Ketosis is a completely physiological mechanism and it needs to be differentiated from the pathological ketoacidosis seen in type 1 diabetes. Physiological ketosis that arises as a result of ketogenic diets is characterized by ketone bodies in blood reaching a maximum level of 8 mmol/l with no change in pH, compared to uncontrolled diabetic ketoacidosis where their level can exceed 20 mmol/l and result in a lower blood pH.
The term “ketone bodies” refers to three specific compounds: acetone, acetoacetate and beta-hydroxybutyrate (or beta-hydroxybutyric acid). The circulating levels of ketone bodies depend both on their rate of production (i.e. ketogenesis) and their rate of utilization (i.e.ketolysis). They are of vital importance to the brain, which is unable to derive energy from other sources when blood glucose levels are low.
In healthy adults, the liver is able to produce 185 grams of ketone bodies each day. The main ketone body produced is acetoacetate, but the primary circulating ketone is beta-hydroxybutyrate. They are then incorporated into acetyl coenzyme A and used in the Krebs cycle – the central metabolic pathway in all aerobic organisms.
A majority of ketone bodies are formed in a process of ketogenesis when fatty acids liberated from adipose tissue are broken down during fasting or adrenergic stress. Fatty acids in circulation may also be derived from the action of lipoprotein lipase on chylomicrons (largest lipoproteins) or low-density lipoproteins (VLDL), which mainly happens in the non-fasting state.
During starvation, the levels of ketone bodies increase from the third day and reach the plateau at 8 mmol/l after 5-6 weeks of starvation. While free fatty acids become the principal source of energy for the skeletal muscles and thus ketone body utilization declines, the brain increases their use.
The effects of ketone body metabolism evince that mild ketosis may offer therapeutic potential in a range of different disease states. Therefore ketone bodies may have therapeutic effects on diseases of substrate insufficiency or insulin resistance, diseases arising from free radical damage, and disease resulting from hypoxia.

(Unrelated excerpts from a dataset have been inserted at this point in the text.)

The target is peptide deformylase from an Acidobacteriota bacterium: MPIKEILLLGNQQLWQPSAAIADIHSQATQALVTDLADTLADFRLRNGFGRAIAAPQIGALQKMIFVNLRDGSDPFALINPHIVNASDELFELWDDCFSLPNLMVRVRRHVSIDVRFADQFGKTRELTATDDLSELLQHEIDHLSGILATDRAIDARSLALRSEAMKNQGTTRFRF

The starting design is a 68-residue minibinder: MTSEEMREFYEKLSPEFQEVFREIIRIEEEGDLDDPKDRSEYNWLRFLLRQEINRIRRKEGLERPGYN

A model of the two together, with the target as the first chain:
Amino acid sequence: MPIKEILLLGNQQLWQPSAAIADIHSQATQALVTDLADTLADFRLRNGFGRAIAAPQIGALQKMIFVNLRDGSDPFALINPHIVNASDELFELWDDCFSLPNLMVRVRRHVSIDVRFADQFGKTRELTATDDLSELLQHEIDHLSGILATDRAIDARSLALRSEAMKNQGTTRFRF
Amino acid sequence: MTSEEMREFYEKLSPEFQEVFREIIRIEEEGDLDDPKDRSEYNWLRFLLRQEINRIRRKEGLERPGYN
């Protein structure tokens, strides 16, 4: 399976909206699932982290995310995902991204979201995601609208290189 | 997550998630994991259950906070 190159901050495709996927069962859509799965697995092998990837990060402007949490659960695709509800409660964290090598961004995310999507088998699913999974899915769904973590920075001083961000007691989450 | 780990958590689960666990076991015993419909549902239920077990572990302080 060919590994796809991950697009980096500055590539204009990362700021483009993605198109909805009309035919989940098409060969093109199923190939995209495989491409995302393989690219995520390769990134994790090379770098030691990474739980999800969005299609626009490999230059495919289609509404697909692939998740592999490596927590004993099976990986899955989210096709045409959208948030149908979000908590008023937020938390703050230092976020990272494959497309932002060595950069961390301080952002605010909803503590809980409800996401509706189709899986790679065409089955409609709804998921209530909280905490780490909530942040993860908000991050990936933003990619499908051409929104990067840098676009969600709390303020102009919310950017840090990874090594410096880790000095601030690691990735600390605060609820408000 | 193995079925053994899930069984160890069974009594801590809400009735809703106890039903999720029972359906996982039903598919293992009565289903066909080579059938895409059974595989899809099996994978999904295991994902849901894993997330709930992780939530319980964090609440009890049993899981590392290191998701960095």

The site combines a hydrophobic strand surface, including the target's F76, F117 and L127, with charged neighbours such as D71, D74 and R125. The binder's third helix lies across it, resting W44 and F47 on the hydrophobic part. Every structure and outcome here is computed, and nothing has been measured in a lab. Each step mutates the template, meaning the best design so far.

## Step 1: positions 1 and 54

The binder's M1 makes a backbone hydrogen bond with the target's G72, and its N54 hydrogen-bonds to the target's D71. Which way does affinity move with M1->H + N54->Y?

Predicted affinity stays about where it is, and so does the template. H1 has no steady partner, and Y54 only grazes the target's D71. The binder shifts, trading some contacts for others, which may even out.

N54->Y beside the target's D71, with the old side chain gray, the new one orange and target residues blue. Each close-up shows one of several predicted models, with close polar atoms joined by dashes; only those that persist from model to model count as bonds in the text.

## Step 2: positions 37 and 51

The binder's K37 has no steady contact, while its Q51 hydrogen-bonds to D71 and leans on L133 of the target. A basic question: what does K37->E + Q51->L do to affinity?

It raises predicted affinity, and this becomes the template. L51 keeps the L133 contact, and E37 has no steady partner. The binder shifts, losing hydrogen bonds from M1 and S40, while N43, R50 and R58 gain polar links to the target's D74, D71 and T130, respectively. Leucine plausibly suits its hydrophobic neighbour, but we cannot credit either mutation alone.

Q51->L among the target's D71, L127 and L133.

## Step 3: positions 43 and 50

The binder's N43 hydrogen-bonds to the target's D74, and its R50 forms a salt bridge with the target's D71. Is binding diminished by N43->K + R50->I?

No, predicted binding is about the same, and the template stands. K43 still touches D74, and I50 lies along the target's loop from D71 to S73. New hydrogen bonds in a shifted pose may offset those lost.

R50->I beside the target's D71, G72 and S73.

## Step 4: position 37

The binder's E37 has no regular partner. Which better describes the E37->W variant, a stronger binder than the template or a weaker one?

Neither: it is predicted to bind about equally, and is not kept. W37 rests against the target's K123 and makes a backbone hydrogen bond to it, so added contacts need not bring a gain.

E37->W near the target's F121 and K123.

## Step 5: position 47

Classical tests for detecting ketones in blood and urine are semi-quantitative, reflecting the presence of acetone or acetoacetate via a reaction with nitroprusside and producing a complex detectable on a test strip. False positive results can arise in the presence of drugs which contain sulfhydryl groups (for example, zofenopril or captopril), while false negative results occur when the urine is highly acidic.
In recent years, quantitative blood tests for beta-hydroxybutyrate have become available to detect levels of this ketone body in venous or capillary blood samples. In diabetic ketoacidosis, the ratio of beta-hydroxybutyrate to acetoacetate is initially greater than 3:1. With treatment this ratio changes and there is a conversion of beta-hydroxybutyrate to acetoacetate.

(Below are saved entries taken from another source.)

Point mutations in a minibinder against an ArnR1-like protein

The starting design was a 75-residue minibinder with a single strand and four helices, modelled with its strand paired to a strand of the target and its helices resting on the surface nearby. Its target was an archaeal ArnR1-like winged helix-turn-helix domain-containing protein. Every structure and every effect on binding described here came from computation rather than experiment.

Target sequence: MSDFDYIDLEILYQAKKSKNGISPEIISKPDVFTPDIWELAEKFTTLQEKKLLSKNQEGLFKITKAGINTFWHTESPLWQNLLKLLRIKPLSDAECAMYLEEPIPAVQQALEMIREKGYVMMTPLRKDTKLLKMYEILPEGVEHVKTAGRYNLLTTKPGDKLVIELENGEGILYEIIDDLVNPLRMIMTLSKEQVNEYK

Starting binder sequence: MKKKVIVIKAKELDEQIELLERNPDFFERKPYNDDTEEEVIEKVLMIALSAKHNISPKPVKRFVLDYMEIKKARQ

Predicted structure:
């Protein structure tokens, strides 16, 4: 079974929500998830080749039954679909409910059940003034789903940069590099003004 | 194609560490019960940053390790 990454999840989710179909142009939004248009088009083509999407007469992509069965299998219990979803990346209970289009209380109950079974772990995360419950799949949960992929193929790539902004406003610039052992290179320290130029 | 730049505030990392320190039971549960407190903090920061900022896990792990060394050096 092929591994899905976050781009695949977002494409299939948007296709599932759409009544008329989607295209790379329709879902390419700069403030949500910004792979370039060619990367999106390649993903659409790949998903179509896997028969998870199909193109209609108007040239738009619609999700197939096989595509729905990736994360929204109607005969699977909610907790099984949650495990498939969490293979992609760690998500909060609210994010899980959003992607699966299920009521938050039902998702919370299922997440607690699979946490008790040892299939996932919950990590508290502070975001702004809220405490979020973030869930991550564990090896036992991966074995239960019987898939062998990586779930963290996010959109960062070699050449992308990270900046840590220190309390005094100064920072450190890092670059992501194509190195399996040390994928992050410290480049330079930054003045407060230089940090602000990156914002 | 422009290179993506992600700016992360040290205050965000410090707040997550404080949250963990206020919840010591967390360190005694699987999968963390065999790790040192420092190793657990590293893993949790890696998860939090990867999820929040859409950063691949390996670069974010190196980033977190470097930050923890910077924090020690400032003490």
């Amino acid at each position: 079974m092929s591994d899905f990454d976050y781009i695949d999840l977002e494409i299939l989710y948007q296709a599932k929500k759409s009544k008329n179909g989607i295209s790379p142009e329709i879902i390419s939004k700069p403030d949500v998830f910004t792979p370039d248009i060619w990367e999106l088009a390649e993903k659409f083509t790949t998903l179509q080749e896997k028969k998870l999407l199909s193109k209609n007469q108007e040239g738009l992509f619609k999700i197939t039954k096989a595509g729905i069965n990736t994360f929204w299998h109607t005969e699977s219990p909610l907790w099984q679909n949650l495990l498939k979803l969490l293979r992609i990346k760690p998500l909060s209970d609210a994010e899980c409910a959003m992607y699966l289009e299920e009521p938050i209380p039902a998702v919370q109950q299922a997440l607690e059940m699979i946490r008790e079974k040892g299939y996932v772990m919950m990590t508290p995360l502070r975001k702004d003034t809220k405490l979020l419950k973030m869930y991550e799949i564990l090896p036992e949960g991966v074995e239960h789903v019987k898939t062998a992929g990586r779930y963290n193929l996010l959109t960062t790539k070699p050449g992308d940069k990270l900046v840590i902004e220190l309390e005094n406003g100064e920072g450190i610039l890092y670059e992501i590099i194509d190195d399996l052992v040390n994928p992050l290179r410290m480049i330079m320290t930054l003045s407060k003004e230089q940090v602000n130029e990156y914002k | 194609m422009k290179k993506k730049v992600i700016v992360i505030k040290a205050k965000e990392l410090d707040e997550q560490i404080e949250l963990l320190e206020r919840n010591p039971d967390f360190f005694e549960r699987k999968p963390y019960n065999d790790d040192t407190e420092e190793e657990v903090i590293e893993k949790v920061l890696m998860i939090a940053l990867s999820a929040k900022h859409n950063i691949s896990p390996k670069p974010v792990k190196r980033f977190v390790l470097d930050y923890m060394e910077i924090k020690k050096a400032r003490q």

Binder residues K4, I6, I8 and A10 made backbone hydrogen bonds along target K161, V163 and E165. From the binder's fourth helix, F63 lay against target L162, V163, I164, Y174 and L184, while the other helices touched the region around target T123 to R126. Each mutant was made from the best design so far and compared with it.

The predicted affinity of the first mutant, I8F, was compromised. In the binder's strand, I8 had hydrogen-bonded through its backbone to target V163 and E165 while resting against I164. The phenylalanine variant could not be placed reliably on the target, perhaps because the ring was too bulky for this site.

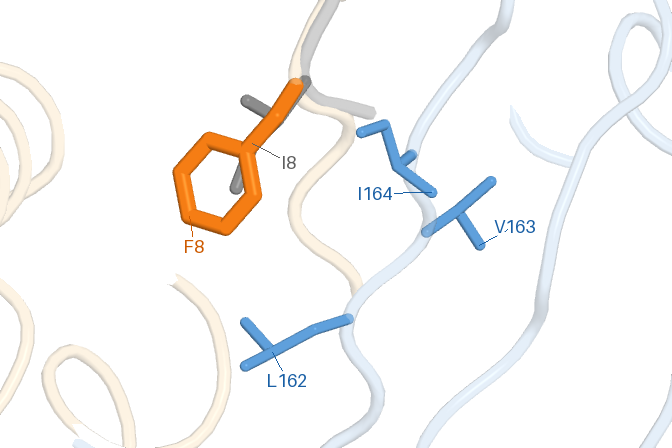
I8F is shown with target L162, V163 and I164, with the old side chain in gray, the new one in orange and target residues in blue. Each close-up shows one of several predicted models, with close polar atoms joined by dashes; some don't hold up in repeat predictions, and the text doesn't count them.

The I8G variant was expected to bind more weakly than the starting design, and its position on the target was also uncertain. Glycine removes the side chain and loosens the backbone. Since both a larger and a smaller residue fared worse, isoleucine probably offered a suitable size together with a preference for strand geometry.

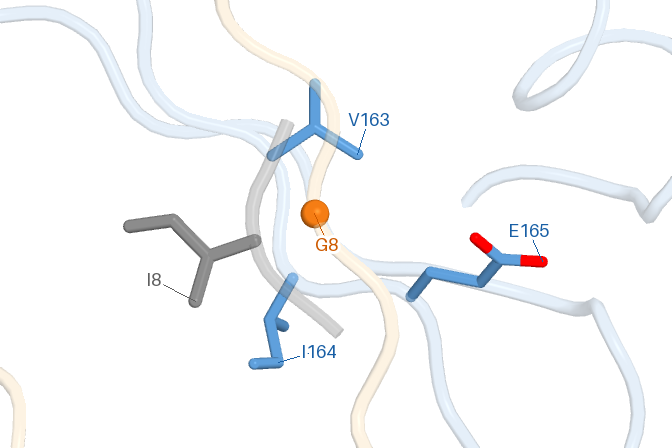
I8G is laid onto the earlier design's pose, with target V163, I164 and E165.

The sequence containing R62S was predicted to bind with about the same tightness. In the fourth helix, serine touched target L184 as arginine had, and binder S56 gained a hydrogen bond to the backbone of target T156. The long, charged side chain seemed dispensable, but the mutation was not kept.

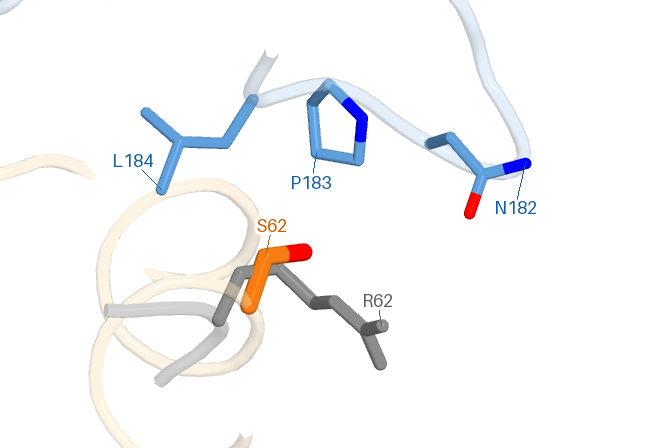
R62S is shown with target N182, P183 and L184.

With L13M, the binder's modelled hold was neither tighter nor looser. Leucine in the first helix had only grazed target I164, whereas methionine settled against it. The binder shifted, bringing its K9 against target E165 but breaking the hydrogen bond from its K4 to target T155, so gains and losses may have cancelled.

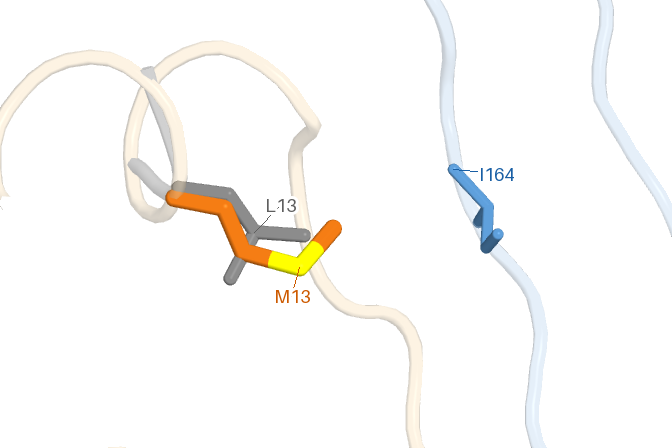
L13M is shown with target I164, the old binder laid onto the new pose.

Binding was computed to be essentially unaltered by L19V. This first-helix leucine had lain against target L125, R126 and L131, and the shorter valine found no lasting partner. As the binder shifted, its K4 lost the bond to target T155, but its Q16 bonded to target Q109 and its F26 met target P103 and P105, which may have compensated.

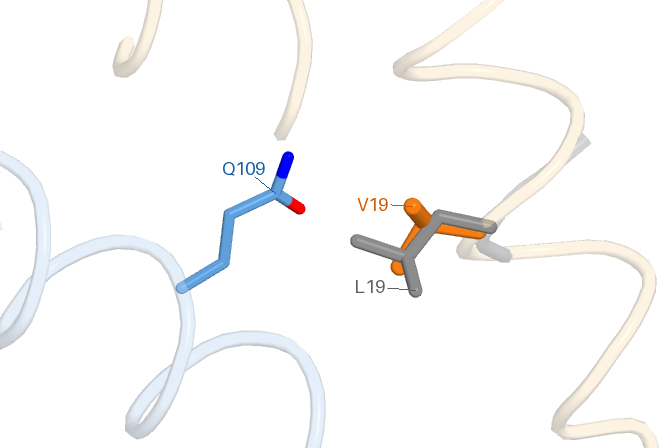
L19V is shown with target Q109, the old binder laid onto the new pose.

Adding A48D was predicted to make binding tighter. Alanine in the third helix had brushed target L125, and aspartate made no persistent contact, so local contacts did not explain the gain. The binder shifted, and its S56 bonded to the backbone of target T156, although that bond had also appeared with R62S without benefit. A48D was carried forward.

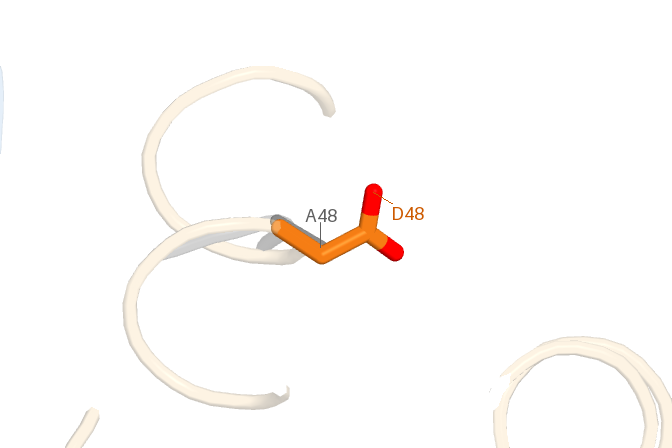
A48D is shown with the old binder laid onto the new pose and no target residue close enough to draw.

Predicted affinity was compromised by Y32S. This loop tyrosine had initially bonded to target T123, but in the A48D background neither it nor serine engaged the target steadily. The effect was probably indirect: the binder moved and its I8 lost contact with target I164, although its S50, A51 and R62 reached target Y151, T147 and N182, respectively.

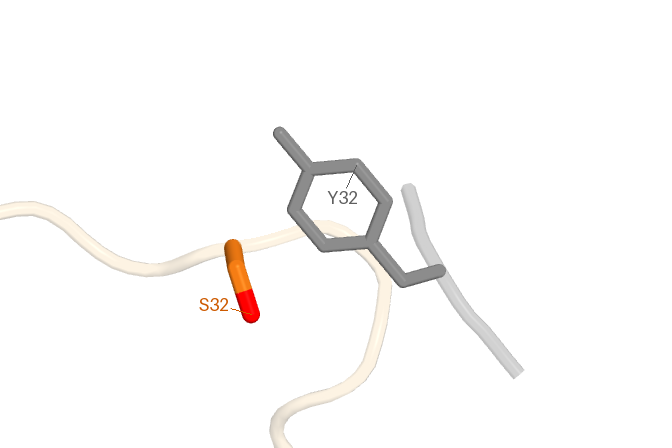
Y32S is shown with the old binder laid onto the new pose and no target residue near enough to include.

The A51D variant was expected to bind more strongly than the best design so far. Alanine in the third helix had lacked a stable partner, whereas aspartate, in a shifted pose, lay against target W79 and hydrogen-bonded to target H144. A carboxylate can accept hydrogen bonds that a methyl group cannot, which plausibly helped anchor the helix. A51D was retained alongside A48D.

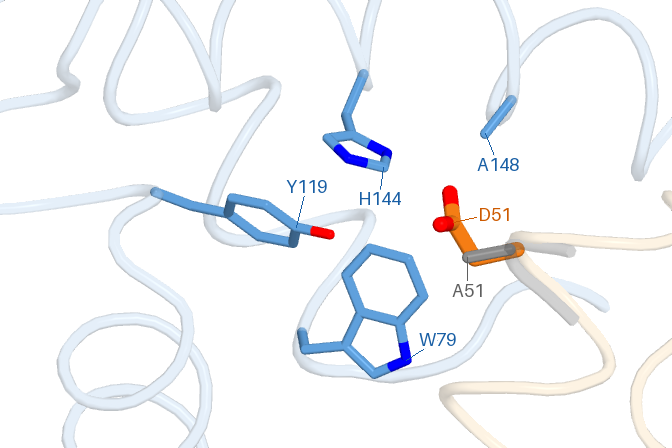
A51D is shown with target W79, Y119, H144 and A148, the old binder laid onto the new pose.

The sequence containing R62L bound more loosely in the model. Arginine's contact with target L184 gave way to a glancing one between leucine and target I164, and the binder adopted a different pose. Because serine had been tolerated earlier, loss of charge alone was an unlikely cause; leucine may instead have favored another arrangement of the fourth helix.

Knowing the physiology of ketosis and ways to measure ketone bodies is important for conducting ketogenic diet. In most general terms, a ketogenic diet represents any diet that causes ketone bodies to be produced by the liver, shifting the metabolism of the body away from glucose and towards fat utilization.
During the milder ketosis induced by such diet, there is a strong positive correlation between ketones found in urine and serum beta-hydroxybutyrate. In addition, breath acetone has been demonstrated to foresee plasma ketones as well as urinary ketone testing in individuals on a ketogenic diet.